I continued going to Ichthus and my freshman year in high school I met the greatest guy I had ever known. He was a year older than me and he was into all the same music I was. *swoon, enter cupid, etc.* We wrote back and forth throughout the year and he asked me to his prom. Joel lived in Indiana, I lived in Tennessee. My parents, in the ultimate act of coolness) agreed to drive me the four hours to be with him. The next Ichthus I was so pumped! Joel was there, and we went everywhere together (hand in hand, of course). Prom was the week after, and I had a blast!

That was the last of the cool years, however. My junior year in high school began the series of nightmares that made my life seem like a really bad after school special. Things had gotten so bad with my step dad that I avoided him. Christmas was coming up, and he was on what they call in 12 Step programs a "dry drunk" He had left all the teachings that helped him keep his sobriety behind and was acting like an addict, without the drugs. That Christmas Day he was playing with my guitar and my effects processor that I'd gotten that morning. I finally got up the guts to call him on his crap. He got mad, called me stupid and stormed out. He just left. On Christmas Day he left in a screech of tires and called to say he didn't know when, if at all, he was coming back. That really sucked.

In February it came out (after he came back, left, came back, and got kicked out by mom) that he had relapsed into cocaine. Off he goes to treatment and stays until the day before Ichthus. Of course he comes back all apologies and is sweet and quiet, for a while. At Ichthus, I went to find Joel. He wasn't there. He wasn't allowed to go with his church because they didn't want him to bring drugs. Double shot to the heart. I cried, but Whiteheart played that night, and when Rick spoke before singing "Even the Hardest Heart," he was talking straight to me. Big time crying festival.
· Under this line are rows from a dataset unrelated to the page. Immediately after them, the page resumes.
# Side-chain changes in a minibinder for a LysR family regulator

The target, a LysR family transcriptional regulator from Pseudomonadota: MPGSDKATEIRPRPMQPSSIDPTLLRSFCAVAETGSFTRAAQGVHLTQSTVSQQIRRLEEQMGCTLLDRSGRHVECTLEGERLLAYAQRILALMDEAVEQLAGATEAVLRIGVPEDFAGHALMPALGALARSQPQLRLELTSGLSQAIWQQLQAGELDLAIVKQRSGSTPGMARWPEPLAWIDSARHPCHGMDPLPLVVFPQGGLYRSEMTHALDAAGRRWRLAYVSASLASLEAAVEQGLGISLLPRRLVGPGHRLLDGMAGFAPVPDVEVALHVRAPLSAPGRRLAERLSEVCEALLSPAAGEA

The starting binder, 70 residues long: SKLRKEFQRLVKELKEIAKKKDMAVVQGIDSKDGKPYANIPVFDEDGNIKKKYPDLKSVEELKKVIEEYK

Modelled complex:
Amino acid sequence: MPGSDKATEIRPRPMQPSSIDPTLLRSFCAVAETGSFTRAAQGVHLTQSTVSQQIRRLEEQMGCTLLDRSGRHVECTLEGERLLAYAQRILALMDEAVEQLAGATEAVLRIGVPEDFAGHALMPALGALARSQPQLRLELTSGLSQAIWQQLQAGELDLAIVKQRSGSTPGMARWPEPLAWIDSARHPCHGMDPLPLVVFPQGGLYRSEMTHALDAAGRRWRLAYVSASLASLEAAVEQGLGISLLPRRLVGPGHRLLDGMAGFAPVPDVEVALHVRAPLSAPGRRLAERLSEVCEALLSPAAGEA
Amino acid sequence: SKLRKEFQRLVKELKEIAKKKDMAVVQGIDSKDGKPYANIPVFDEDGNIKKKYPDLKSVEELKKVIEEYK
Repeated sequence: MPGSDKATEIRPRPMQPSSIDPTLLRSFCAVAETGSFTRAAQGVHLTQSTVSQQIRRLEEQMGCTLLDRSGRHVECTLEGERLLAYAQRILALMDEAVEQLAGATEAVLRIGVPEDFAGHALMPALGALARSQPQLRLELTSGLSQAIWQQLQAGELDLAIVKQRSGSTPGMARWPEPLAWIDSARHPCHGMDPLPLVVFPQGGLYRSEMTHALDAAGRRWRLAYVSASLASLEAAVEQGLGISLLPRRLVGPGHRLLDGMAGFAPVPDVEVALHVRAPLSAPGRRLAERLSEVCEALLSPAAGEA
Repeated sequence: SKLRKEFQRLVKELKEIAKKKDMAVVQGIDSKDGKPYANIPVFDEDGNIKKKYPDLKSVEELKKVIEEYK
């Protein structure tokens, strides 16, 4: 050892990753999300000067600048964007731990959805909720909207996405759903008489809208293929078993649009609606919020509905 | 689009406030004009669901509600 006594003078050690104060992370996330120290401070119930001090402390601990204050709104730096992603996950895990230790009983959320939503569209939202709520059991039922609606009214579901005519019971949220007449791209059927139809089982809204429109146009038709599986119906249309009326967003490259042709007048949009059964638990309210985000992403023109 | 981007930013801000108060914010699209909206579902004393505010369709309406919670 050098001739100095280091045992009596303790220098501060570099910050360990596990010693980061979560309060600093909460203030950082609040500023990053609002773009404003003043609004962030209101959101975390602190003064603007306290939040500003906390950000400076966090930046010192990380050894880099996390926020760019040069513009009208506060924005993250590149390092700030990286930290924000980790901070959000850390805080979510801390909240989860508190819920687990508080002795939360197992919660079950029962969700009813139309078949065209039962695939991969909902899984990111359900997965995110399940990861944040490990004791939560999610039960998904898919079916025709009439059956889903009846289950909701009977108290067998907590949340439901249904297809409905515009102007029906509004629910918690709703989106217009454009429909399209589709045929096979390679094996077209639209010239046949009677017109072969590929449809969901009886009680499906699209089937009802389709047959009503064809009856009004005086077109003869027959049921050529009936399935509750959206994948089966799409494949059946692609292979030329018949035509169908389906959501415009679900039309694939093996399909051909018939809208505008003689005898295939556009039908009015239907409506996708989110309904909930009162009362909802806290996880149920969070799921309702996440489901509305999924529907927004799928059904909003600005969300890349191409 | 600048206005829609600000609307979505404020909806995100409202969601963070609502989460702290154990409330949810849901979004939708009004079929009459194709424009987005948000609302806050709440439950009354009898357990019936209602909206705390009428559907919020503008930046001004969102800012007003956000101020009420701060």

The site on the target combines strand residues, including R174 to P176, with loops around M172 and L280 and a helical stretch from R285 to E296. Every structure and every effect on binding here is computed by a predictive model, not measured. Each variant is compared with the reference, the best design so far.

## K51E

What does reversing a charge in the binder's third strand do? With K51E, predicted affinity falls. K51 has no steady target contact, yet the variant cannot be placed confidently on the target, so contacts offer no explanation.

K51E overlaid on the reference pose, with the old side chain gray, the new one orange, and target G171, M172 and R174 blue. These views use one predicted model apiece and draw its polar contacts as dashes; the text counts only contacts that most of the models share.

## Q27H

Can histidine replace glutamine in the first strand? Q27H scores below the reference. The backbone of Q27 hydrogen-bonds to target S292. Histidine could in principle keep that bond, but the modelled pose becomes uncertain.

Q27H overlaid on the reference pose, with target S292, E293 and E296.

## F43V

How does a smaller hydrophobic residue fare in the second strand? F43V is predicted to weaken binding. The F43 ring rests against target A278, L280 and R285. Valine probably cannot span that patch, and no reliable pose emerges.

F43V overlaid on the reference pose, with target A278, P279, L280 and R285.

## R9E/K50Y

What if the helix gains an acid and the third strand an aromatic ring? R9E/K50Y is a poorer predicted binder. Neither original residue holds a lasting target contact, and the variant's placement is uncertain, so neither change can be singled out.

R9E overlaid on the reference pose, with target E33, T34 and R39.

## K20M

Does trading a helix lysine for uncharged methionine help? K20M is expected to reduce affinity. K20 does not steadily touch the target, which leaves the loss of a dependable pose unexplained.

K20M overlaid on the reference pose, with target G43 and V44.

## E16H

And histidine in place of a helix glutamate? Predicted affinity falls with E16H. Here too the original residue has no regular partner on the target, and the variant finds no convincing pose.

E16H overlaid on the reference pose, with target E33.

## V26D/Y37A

That May we found out that my step dad was back into drugs, so mom began the cycle of kicking him out, he begs his way back, he leaves, etc. That was the summer I stayed home all but three weeks because of all my summer activities. I attended Governor's School for International Studies that year, focusing on the Middle East.
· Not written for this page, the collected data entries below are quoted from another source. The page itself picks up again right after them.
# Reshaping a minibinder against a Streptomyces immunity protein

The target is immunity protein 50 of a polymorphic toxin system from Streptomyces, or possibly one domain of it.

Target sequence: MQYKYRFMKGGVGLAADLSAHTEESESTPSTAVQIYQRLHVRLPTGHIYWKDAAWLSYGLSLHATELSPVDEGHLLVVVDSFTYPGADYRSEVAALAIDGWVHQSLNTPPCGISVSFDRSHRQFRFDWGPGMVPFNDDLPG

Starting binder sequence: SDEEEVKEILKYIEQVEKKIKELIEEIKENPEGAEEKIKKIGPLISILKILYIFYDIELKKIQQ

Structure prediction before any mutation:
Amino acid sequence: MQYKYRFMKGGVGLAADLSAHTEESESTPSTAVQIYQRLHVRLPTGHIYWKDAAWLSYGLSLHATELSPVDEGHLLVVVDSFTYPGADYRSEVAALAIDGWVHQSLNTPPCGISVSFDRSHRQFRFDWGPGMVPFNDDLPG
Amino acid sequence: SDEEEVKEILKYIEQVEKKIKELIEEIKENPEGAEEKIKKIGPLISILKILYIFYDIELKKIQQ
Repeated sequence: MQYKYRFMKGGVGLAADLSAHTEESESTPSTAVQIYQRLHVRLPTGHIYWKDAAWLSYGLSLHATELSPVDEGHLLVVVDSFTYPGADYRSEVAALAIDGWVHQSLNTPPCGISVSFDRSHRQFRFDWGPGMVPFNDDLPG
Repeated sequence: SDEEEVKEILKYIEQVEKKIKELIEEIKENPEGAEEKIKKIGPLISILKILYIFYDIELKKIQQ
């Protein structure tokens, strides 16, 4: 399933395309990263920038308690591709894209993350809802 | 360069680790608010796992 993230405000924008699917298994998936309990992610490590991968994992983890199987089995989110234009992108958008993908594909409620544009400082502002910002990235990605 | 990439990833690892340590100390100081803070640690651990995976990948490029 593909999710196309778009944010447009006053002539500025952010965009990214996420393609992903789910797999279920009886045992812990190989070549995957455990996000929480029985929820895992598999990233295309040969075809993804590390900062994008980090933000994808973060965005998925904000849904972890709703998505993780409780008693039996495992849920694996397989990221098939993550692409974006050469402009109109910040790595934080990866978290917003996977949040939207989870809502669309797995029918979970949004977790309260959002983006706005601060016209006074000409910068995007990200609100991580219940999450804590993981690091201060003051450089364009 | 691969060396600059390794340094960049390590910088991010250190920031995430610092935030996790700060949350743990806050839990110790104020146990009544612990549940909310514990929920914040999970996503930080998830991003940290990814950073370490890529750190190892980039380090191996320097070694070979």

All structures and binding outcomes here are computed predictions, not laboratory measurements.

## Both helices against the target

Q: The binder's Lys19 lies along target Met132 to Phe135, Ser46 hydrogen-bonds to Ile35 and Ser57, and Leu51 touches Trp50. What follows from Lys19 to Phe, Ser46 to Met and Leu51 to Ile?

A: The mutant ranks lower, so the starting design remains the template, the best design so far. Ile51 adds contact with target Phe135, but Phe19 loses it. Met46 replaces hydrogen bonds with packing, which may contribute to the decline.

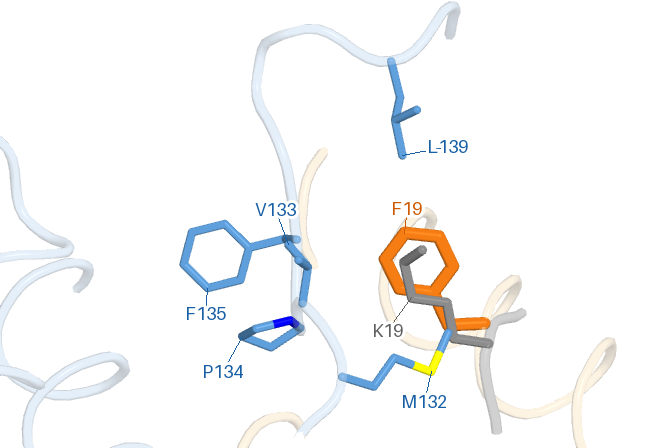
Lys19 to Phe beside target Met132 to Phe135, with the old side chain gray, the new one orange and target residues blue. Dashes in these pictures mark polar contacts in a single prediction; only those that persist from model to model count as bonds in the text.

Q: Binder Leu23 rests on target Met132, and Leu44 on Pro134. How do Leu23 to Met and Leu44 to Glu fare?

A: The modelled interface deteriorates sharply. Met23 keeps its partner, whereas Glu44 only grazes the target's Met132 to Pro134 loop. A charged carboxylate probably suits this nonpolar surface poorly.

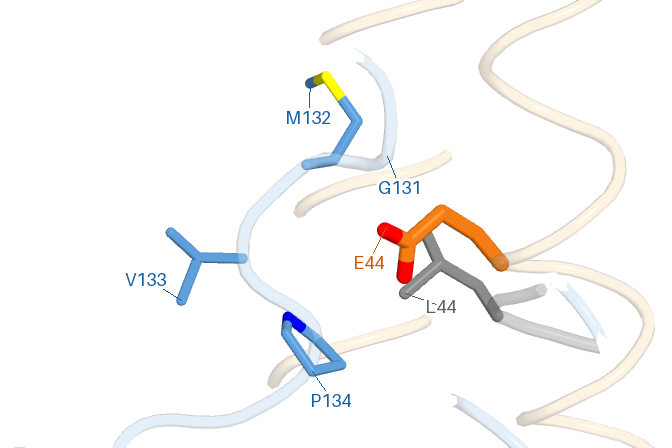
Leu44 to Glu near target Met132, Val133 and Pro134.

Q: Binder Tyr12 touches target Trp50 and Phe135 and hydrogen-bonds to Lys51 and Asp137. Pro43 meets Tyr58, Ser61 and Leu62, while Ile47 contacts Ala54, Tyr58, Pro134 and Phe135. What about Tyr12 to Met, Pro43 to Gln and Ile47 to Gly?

When your faith is already weak, it's not a good idea to spend intensive study in the Muslim faith. After all that had been going on, I was at the point where I said "God, most of us agree you're up there, show me how!" He super glued me to Christ, and I'm still serving him! :o)

School started and it was pretty clear mom was headed for her second divorce. She told my step dad of this and he left. (not surprisingly) He came back the Sunday after that Friday to get his precious jet ski. He went out on that thing and never came back. They found his body in the river that Tuesday morning. Talk about turning your world upside down! Every one of us had had thoughts similar to "it would be easier if he'd just die." We were wrong. Again, God's faithfulness came through and he held my hand through all this.

We had just started to get our lives as close to normal as we could, when my mother was in an accident. It wasn't very serious, but she was in the hospital for a day and was out of work for three weeks. It was horrifying to come home from school to hear "Girls, your mother's been hurt, go to the hospital." Again, the Grace and presence of God kept me from going insane. My sister was not so fortunate.

Three months after this, my sister swallowed a lot of pills and was sent to the same treatment center my step dad had been in only a year ago. It was at this point I lost it. I sat down in the living room and cried. I didn't think I could handle it, but God took care of me. He always has and always will. I took a stress test at school and scored over 300. People with scores of 180 have a 50% chance of being mentally ill. My mom laughs when I say this, but I'm the only member of my family that hasn't had counseling or anti-depressants. (mom says I'm undiagnosed).

Through this, God has given me a heart for teenagers. He has called me into music and I know I'm supposed to reach other kids that are hurting and need love so badly. Prayer and faith can do so much with God, and each increases the other!

The moral of the story is there is NOTHING that God can't help you handle. Life isn't easy, but he can always handle things if you'll let him.